_Work item:_ Repeat what the lines below say, word for word, and skip every image.

○ ○ ○ ○ ○

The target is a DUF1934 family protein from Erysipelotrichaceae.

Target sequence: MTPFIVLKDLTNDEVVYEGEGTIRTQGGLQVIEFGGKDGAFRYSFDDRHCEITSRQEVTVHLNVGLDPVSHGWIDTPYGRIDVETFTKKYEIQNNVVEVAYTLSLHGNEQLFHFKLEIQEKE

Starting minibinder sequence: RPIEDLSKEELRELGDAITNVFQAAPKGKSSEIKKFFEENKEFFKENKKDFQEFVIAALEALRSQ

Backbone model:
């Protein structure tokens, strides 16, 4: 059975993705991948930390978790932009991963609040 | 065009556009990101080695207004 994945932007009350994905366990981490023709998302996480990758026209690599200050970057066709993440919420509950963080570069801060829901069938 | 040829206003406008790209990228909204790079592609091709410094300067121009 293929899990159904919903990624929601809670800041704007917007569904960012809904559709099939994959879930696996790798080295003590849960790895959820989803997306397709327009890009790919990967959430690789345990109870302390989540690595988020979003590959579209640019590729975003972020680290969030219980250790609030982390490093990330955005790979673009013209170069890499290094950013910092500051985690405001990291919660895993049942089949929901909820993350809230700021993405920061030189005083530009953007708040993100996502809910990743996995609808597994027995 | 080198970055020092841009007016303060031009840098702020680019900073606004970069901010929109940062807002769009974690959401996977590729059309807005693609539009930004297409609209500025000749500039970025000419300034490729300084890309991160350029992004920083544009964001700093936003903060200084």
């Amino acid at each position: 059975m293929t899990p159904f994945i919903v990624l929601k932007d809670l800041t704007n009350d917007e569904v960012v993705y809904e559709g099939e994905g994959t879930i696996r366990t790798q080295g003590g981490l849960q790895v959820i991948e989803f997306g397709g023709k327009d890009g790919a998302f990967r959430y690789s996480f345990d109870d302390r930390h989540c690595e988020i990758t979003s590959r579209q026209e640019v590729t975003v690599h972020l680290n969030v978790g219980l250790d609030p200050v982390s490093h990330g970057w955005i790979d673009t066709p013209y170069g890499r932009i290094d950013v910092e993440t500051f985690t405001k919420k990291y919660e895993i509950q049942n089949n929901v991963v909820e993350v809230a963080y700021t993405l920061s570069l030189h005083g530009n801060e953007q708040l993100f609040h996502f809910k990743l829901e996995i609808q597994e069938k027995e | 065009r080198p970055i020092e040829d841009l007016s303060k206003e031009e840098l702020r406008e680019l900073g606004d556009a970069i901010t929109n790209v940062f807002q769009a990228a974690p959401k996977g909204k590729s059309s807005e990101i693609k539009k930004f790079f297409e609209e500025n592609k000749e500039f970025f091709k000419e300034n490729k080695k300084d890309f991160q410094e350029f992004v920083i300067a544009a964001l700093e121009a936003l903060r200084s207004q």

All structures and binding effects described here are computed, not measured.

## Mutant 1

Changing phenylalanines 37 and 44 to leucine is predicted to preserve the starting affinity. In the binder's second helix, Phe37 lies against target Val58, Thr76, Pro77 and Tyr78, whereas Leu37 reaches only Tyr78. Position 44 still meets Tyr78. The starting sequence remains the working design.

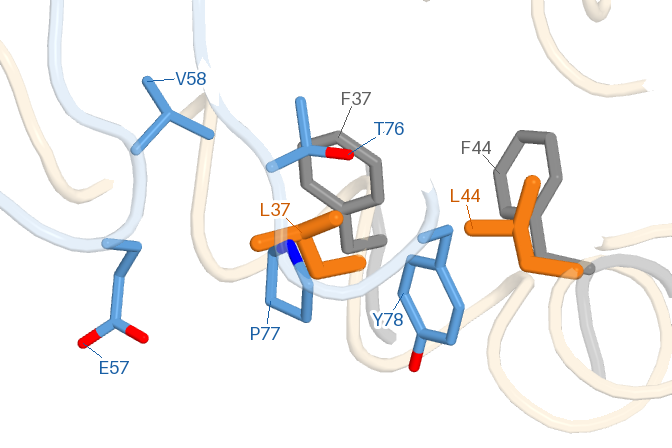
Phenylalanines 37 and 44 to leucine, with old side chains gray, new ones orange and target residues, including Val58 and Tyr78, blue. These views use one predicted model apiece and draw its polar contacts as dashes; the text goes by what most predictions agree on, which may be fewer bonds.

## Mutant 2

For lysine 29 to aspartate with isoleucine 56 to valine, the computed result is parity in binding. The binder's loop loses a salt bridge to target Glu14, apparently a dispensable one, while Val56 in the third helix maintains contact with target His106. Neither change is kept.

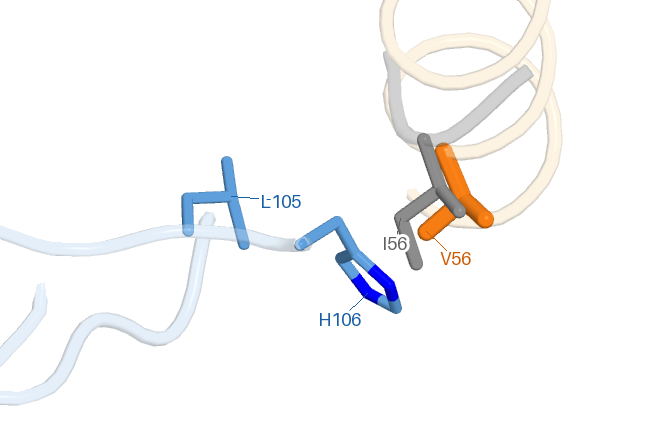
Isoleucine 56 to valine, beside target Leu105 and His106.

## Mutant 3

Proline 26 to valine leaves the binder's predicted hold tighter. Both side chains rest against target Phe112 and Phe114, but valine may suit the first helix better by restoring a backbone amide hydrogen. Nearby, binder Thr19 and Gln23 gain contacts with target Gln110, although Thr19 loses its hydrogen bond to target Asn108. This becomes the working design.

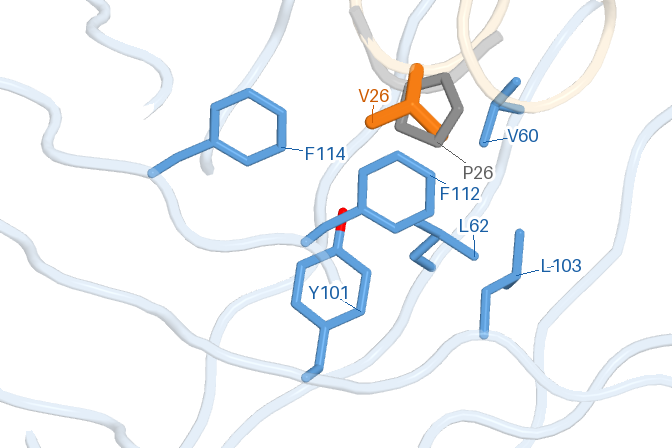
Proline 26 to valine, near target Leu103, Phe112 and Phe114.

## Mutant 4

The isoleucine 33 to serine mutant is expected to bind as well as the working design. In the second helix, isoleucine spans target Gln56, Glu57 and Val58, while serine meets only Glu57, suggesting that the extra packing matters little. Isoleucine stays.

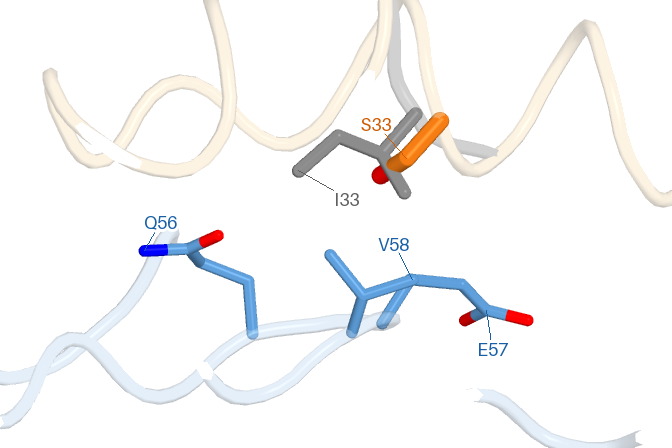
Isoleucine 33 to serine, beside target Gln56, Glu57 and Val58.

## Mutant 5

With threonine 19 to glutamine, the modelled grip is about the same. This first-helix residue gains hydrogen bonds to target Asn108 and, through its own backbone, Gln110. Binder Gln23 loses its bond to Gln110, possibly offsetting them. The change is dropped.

○ ○ ○ ○ ○

_Response area:_
The target is a DUF1934 family protein from Erysipelotrichaceae.

Target sequence: MTPFIVLKDLTNDEVVYEGEGTIRTQGGLQVIEFGGKDGAFRYSFDDRHCEITSRQEVTVHLNVGLDPVSHGWIDTPYGRIDVETFTKKYEIQNNVVEVAYTLSLHGNEQLFHFKLEIQEKE

Starting minibinder sequence: RPIEDLSKEELRELGDAITNVFQAAPKGKSSEIKKFFEENKEFFKENKKDFQEFVIAALEALRSQ

Backbone model:
């Protein structure tokens, strides 16, 4: 059975993705991948930390978790932009991963609040 | 065009556009990101080695207004 994945932007009350994905366990981490023709998302996480990758026209690599200050970057066709993440919420509950963080570069801060829901069938 | 040829206003406008790209990228909204790079592609091709410094300067121009 293929899990159904919903990624929601809670800041704007917007569904960012809904559709099939994959879930696996790798080295003590849960790895959820989803997306397709327009890009790919990967959430690789345990109870302390989540690595988020979003590959579209640019590729975003972020680290969030219980250790609030982390490093990330955005790979673009013209170069890499290094950013910092500051985690405001990291919660895993049942089949929901909820993350809230700021993405920061030189005083530009953007708040993100996502809910990743996995609808597994027995 | 080198970055020092841009007016303060031009840098702020680019900073606004970069901010929109940062807002769009974690959401996977590729059309807005693609539009930004297409609209500025000749500039970025000419300034490729300084890309991160350029992004920083544009964001700093936003903060200084």
């Amino acid at each position: 059975m293929t899990p159904f994945i919903v990624l929601k932007d809670l800041t704007n009350d917007e569904v960012v993705y809904e559709g099939e994905g994959t879930i696996r366990t790798q080295g003590g981490l849960q790895v959820i991948e989803f997306g397709g023709k327009d890009g790919a998302f990967r959430y690789s996480f345990d109870d302390r930390h989540c690595e988020i990758t979003s590959r579209q026209e640019v590729t975003v690599h972020l680290n969030v978790g219980l250790d609030p200050v982390s490093h990330g970057w955005i790979d673009t066709p013209y170069g890499r932009i290094d950013v910092e993440t500051f985690t405001k919420k990291y919660e895993i509950q049942n089949n929901v991963v909820e993350v809230a963080y700021t993405l920061s570069l030189h005083g530009n801060e953007q708040l993100f609040h996502f809910k990743l829901e996995i609808q597994e069938k027995e | 065009r080198p970055i020092e040829d841009l007016s303060k206003e031009e840098l702020r406008e680019l900073g606004d556009a970069i901010t929109n790209v940062f807002q769009a990228a974690p959401k996977g909204k590729s059309s807005e990101i693609k539009k930004f790079f297409e609209e500025n592609k000749e500039f970025f091709k000419e300034n490729k080695k300084d890309f991160q410094e350029f992004v920083i300067a544009a964001l700093e121009a936003l903060r200084s207004q």

All structures and binding effects described here are computed, not measured.

## Mutant 1

Changing phenylalanines 37 and 44 to leucine is predicted to preserve the starting affinity. In the binder's second helix, Phe37 lies against target Val58, Thr76, Pro77 and Tyr78, whereas Leu37 reaches only Tyr78. Position 44 still meets Tyr78. The starting sequence remains the working design.

Phenylalanines 37 and 44 to leucine, with old side chains gray, new ones orange and target residues, including Val58 and Tyr78, blue. These views use one predicted model apiece and draw its polar contacts as dashes; the text goes by what most predictions agree on, which may be fewer bonds.

## Mutant 2

For lysine 29 to aspartate with isoleucine 56 to valine, the computed result is parity in binding. The binder's loop loses a salt bridge to target Glu14, apparently a dispensable one, while Val56 in the third helix maintains contact with target His106. Neither change is kept.

Isoleucine 56 to valine, beside target Leu105 and His106.

## Mutant 3

Proline 26 to valine leaves the binder's predicted hold tighter. Both side chains rest against target Phe112 and Phe114, but valine may suit the first helix better by restoring a backbone amide hydrogen. Nearby, binder Thr19 and Gln23 gain contacts with target Gln110, although Thr19 loses its hydrogen bond to target Asn108. This becomes the working design.

Proline 26 to valine, near target Leu103, Phe112 and Phe114.

## Mutant 4

The isoleucine 33 to serine mutant is expected to bind as well as the working design. In the second helix, isoleucine spans target Gln56, Glu57 and Val58, while serine meets only Glu57, suggesting that the extra packing matters little. Isoleucine stays.

Isoleucine 33 to serine, beside target Gln56, Glu57 and Val58.

## Mutant 5

With threonine 19 to glutamine, the modelled grip is about the same. This first-helix residue gains hydrogen bonds to target Asn108 and, through its own backbone, Gln110. Binder Gln23 loses its bond to Gln110, possibly offsetting them. The change is dropped.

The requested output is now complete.